Medical Physics and Engineering Research
Research in the Division of Medical Physics and Engineering centers on solving important clinical problems in cancer radiotherapy through the development, implementation, and testing of novel technologies such as artificial intelligence (AI). Current medical physics research projects include:
- AI-driven intelligent treatment planning
- AI-based clinical target volume delineation
- MR, CBCT, and PET-guided and response-based online adaptive radiotherapy
- Artificial intelligence-based real-time volumetric imaging
- Multifaceted radiomics for outcome prediction
- Ultra-high dose rate (FLASH) radiation
- Optical tomography-guided system for pre-clinical radiation research
- Single-pixel and fluorescence lifetime imaging for early-stage malignancy detection
Medical physicists are also involved in numerous clinical innovation projects.
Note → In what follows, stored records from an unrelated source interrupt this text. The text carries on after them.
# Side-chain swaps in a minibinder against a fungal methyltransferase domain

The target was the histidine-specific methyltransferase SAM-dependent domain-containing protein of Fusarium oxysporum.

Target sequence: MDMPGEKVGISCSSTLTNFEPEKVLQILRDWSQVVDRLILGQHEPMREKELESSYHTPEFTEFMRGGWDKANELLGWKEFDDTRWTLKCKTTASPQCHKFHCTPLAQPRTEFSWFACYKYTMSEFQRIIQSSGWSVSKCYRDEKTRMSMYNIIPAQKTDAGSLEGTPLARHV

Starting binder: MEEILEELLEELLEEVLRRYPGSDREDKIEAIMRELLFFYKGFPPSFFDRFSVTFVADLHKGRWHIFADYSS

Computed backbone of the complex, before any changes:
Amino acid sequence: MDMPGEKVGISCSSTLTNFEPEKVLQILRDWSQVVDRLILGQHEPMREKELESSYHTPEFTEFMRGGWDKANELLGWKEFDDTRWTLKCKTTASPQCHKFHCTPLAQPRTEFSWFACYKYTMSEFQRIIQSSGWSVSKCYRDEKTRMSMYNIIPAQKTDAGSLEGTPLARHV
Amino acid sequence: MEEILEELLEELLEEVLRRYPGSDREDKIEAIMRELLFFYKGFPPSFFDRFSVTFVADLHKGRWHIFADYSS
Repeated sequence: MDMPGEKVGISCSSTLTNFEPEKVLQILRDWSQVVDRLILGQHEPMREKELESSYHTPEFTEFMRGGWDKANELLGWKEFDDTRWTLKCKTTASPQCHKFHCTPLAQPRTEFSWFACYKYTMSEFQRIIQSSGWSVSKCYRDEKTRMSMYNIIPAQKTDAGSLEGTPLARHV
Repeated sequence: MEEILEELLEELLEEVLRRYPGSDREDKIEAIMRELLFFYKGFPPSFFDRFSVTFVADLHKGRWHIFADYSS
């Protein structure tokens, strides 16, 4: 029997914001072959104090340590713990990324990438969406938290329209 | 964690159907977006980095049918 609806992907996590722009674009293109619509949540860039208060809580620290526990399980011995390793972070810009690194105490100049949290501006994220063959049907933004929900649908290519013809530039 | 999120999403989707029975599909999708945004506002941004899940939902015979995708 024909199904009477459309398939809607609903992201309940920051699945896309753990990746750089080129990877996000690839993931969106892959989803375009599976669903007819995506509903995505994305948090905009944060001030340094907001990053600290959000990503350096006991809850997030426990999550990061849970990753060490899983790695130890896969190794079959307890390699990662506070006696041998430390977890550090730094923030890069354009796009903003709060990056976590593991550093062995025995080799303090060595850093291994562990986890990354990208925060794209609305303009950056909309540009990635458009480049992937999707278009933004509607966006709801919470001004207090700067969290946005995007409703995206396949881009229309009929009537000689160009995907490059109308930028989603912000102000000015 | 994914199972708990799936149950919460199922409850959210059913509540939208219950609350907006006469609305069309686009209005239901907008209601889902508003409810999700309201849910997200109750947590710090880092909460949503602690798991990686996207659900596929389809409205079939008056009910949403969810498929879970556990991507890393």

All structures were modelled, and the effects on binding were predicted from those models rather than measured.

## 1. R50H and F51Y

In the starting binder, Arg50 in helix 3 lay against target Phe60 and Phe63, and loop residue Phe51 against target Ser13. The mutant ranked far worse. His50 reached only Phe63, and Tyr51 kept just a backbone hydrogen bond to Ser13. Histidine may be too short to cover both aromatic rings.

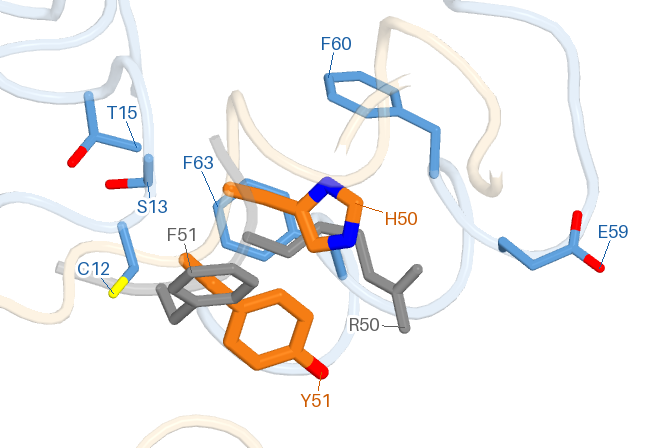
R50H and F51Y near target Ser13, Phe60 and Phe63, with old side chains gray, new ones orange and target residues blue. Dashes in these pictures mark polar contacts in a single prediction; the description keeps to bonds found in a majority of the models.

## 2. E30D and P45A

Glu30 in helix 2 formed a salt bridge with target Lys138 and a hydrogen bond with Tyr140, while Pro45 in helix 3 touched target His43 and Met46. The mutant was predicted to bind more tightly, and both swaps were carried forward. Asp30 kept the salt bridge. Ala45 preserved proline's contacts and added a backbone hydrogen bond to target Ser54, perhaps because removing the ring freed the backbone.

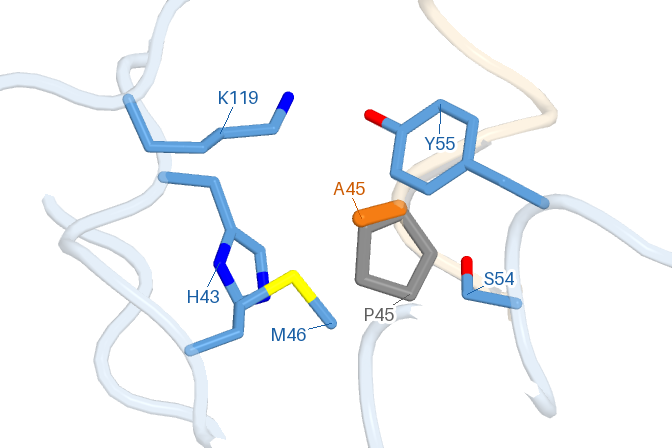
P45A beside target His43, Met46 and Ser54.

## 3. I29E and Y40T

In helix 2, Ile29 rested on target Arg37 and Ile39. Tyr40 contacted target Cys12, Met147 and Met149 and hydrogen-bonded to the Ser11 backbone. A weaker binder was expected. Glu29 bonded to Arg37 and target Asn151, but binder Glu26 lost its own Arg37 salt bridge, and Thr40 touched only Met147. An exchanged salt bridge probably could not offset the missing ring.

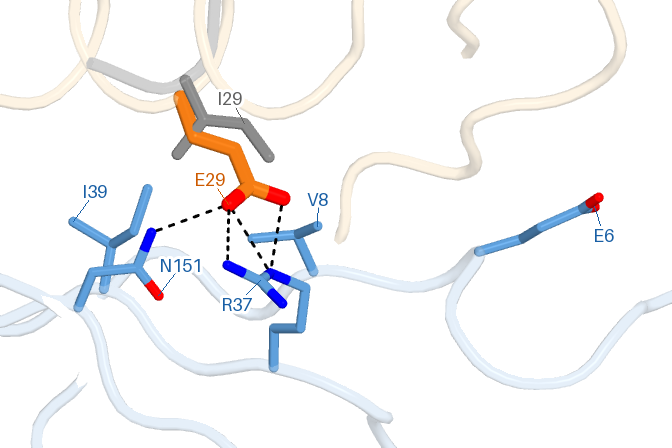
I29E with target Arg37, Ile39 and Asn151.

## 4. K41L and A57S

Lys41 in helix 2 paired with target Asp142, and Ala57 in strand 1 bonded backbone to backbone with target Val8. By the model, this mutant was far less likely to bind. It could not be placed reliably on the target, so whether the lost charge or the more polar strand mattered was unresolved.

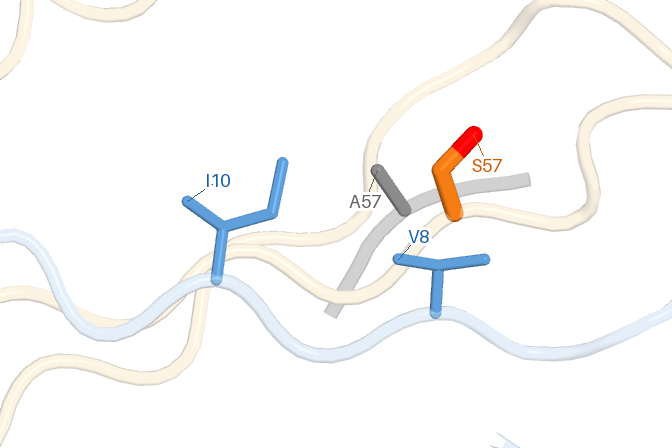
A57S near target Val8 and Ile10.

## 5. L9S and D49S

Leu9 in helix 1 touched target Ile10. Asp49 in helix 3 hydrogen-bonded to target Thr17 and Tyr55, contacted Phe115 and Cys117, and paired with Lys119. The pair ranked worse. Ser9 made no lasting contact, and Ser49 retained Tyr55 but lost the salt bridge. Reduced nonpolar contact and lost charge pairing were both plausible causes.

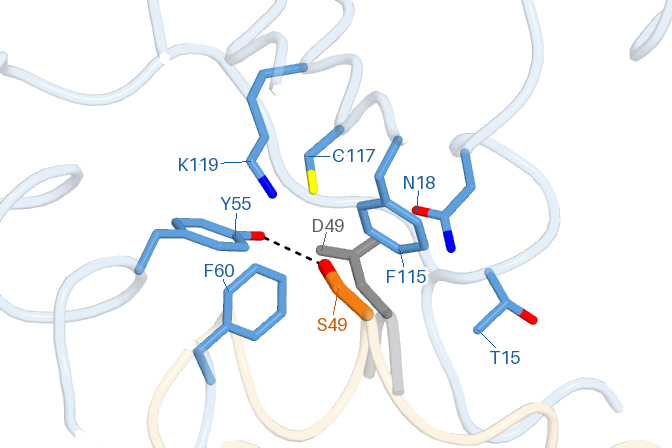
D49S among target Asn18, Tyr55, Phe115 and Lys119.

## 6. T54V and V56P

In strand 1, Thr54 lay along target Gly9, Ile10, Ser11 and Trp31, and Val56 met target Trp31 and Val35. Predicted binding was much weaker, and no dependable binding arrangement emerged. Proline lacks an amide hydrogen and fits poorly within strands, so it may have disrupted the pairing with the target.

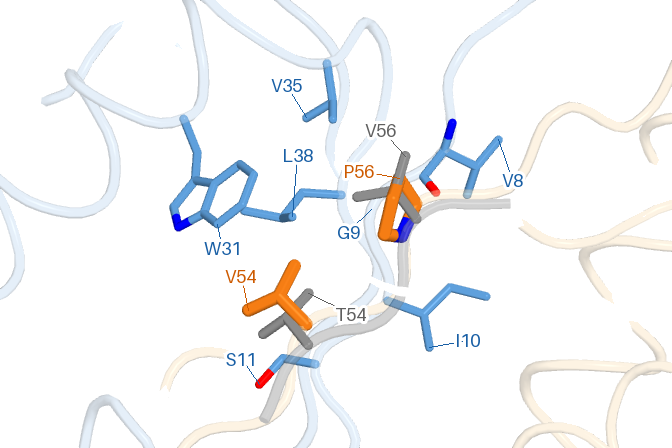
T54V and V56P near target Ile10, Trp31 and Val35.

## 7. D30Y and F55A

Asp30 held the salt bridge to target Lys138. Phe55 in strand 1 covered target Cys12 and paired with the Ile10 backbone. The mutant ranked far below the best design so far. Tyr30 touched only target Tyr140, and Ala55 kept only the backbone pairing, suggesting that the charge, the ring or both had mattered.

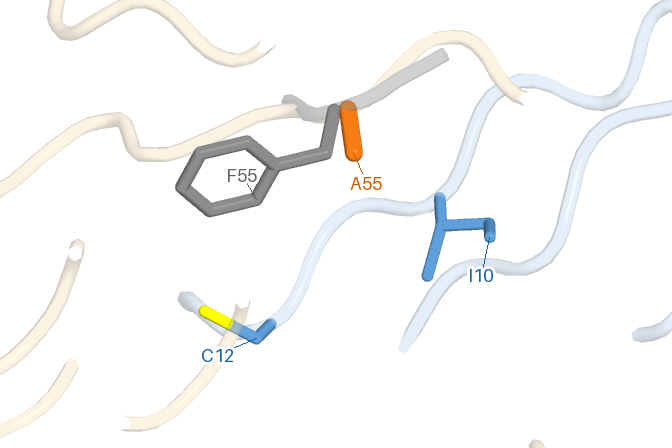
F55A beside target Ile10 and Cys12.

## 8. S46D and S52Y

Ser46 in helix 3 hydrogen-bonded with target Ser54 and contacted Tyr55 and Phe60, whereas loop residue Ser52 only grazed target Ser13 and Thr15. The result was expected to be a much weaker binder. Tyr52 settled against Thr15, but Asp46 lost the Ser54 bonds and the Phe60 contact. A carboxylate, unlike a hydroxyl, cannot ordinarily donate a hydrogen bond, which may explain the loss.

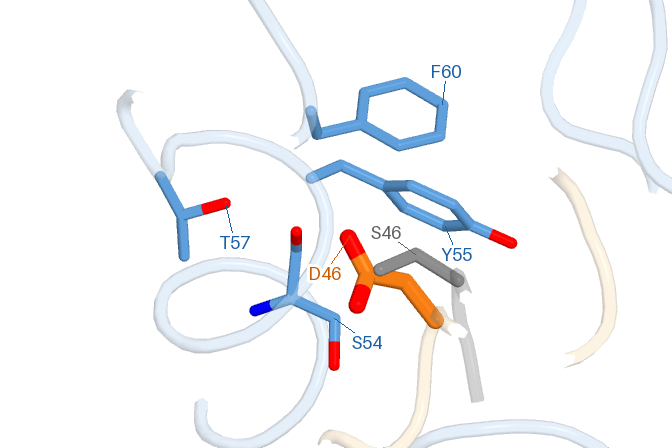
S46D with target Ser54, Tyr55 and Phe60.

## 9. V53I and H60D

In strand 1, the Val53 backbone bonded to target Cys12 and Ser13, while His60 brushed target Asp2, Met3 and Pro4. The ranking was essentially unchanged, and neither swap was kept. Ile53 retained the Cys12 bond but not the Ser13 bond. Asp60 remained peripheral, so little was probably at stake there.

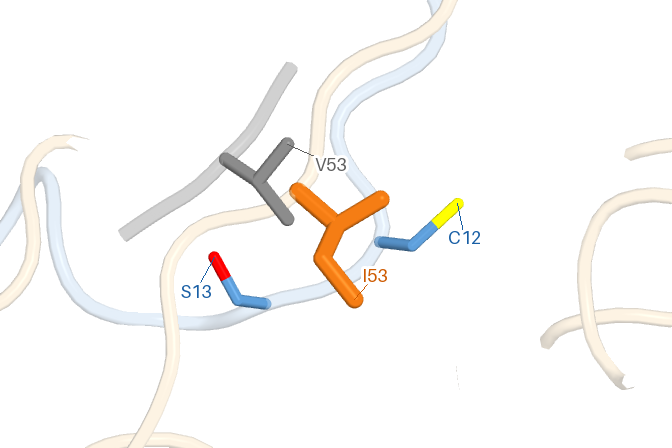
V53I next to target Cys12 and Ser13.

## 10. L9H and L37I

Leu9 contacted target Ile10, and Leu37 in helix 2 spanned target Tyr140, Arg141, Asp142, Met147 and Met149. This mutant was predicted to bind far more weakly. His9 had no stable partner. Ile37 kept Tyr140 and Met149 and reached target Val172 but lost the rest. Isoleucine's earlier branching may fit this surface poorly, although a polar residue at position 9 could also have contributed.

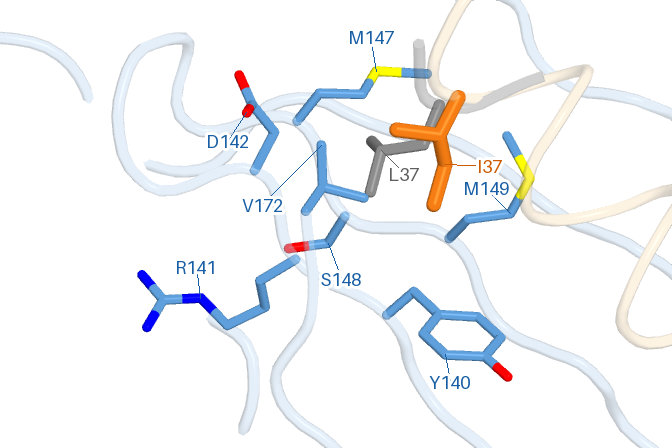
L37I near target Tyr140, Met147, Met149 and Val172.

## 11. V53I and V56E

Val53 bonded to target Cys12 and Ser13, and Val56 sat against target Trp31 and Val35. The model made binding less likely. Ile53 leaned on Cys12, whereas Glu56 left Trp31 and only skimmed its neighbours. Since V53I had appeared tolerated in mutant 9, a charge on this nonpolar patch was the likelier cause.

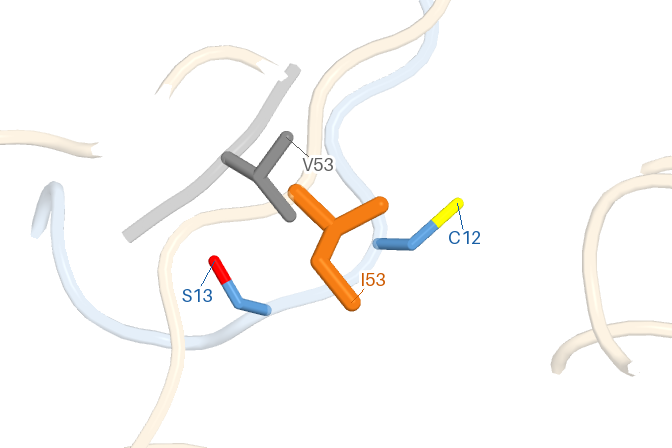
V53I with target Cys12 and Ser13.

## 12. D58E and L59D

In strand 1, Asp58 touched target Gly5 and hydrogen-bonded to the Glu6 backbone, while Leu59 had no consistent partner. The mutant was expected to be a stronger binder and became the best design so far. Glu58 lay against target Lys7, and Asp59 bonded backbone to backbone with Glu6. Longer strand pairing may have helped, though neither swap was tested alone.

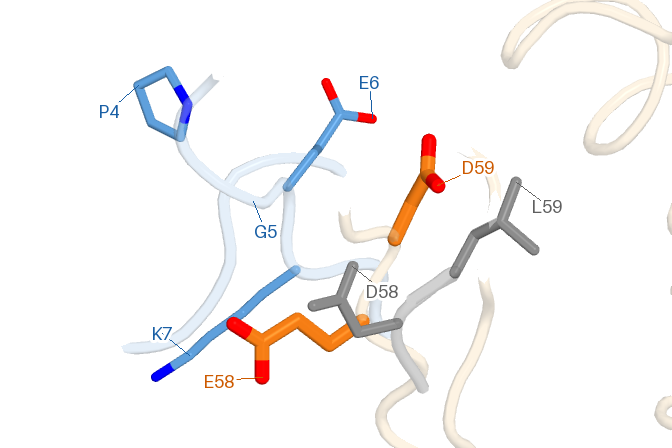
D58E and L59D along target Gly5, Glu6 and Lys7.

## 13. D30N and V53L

While not categorized strictly as research, these projects represent significant improvements in clinical workflow and patient safety through the use of advanced technology. Such projects have included:
- Clinical implementation of artificial intelligence
- Simulation-omitted radiation therapy (SORT)
- MR-only planning (MROP)
- AI-driven real-time localization system (RTLS)
- AI-based dose prediction for individualized treatment directives
- Computer-assisted chart checking and inspection (CACCI)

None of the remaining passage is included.